If your machine is learning but you’re not, you aren’t doing data science. You may certainly be doing very good data engineering and solving real problems. Algorithms and their development is the field of computer science. Their application happens in the fields of software engineering and data engineering. Deep learning and so on work very nicely and solve real problems, but if there isn’t a finding that humans can understand, it isn’t data science. Data science can certainly use statistics and machine learning, but black box techniques are not generally helpful for human understanding.

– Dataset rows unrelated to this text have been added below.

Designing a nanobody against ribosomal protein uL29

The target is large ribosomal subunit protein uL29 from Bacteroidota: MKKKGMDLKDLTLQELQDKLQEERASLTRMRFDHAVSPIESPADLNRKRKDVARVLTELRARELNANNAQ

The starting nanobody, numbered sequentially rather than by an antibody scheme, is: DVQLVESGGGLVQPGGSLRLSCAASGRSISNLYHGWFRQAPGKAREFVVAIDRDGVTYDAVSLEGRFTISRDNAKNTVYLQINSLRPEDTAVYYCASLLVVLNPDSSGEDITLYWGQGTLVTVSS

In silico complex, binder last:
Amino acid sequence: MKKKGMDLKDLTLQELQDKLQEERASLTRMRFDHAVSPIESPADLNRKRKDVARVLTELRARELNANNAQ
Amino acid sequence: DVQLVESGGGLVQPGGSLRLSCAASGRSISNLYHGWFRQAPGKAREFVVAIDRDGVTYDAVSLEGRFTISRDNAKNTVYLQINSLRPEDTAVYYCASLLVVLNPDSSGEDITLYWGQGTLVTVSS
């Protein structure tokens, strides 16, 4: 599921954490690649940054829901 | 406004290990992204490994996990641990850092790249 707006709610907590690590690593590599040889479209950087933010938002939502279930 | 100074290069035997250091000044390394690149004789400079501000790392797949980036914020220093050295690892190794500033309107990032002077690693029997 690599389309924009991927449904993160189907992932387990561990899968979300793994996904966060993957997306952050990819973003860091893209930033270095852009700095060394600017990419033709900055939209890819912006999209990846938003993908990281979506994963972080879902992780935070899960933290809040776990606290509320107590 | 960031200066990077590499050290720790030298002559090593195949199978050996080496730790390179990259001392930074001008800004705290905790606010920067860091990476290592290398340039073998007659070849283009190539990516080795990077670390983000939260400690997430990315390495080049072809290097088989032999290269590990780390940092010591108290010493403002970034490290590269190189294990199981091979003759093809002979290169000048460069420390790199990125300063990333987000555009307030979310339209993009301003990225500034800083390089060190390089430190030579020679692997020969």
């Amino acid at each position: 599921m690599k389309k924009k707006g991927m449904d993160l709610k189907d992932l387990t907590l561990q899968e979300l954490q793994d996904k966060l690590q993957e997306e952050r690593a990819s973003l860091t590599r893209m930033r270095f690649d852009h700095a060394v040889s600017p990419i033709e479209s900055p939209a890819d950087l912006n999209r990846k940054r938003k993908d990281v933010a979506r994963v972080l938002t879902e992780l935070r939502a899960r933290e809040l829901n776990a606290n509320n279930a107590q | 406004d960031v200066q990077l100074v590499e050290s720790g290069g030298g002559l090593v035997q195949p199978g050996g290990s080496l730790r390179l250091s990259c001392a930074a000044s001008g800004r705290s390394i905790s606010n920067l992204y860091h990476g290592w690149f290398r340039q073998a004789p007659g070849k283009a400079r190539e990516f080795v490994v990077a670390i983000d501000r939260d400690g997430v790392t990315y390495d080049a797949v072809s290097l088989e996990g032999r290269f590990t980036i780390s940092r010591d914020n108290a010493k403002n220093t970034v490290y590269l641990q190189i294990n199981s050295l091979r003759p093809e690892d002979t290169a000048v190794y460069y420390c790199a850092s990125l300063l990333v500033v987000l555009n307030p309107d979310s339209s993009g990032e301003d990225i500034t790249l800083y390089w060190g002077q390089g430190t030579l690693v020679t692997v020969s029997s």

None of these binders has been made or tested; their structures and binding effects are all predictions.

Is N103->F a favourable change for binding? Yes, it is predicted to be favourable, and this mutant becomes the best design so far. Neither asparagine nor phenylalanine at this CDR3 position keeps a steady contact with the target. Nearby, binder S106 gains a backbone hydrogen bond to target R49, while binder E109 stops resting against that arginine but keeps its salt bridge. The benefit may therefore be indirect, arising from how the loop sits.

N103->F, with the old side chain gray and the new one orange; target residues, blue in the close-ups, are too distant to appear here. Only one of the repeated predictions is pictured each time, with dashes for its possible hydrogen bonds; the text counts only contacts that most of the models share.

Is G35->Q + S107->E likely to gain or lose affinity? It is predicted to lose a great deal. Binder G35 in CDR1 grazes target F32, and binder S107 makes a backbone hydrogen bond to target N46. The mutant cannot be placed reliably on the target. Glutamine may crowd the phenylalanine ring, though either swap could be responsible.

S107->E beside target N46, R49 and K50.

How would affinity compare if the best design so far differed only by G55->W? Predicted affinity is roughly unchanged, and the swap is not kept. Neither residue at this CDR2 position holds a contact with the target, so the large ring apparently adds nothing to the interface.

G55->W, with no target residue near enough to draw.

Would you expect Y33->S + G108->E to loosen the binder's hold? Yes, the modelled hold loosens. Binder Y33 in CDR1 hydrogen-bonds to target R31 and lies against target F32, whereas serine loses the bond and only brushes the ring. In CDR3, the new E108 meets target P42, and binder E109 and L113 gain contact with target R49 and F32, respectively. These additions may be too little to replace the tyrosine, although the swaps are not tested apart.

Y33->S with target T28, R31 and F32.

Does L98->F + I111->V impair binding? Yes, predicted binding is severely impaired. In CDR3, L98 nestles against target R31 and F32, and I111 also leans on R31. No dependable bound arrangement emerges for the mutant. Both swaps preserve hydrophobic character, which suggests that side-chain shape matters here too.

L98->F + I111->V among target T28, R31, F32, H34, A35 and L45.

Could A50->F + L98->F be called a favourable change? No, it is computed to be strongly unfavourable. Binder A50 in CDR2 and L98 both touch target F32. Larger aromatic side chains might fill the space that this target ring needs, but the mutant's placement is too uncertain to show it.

It certainly isn’t about the size of the data. There are techniques you need in order to work with big data, but these are just techniques. The scientific method is not obsolete. It is true that more is different, but the way that it’s different is that it’s more. If there’s any change to science, it’s that there’s a backlog of analysis due to the large amount of data. But there again, the data that’s backing up is usually not the kind that comes from proper experiments. We’ll still need experiments.
This definition of a “data scientist” is not far at all from “data analyst”. It may be that the reasons to use the name “data scientist” instead range only from “sexier buzzword” to “distance field from know-nothing low-level and business analysts”.
Business abuses the term data science in two main ways. The first is understandable, since data science requires the use of some computer science and engineering techniques. But data science is not primarily about engineering (i.e., building) products. Data science could be involved, but most of that is engineering work. A more useless view from business folks is well explained by IBM: “[w]hat sets the data scientist apart is strong business acumen, coupled with the ability to communicate findings”. Data scientist should not just be a higher-ranking business title than data analyst, and everyone should be able to communicate – unless what you’re really looking for is something like a data journalist, somehow parallel to the way science journalists communicate about science.
Let us go forth and learn about the world.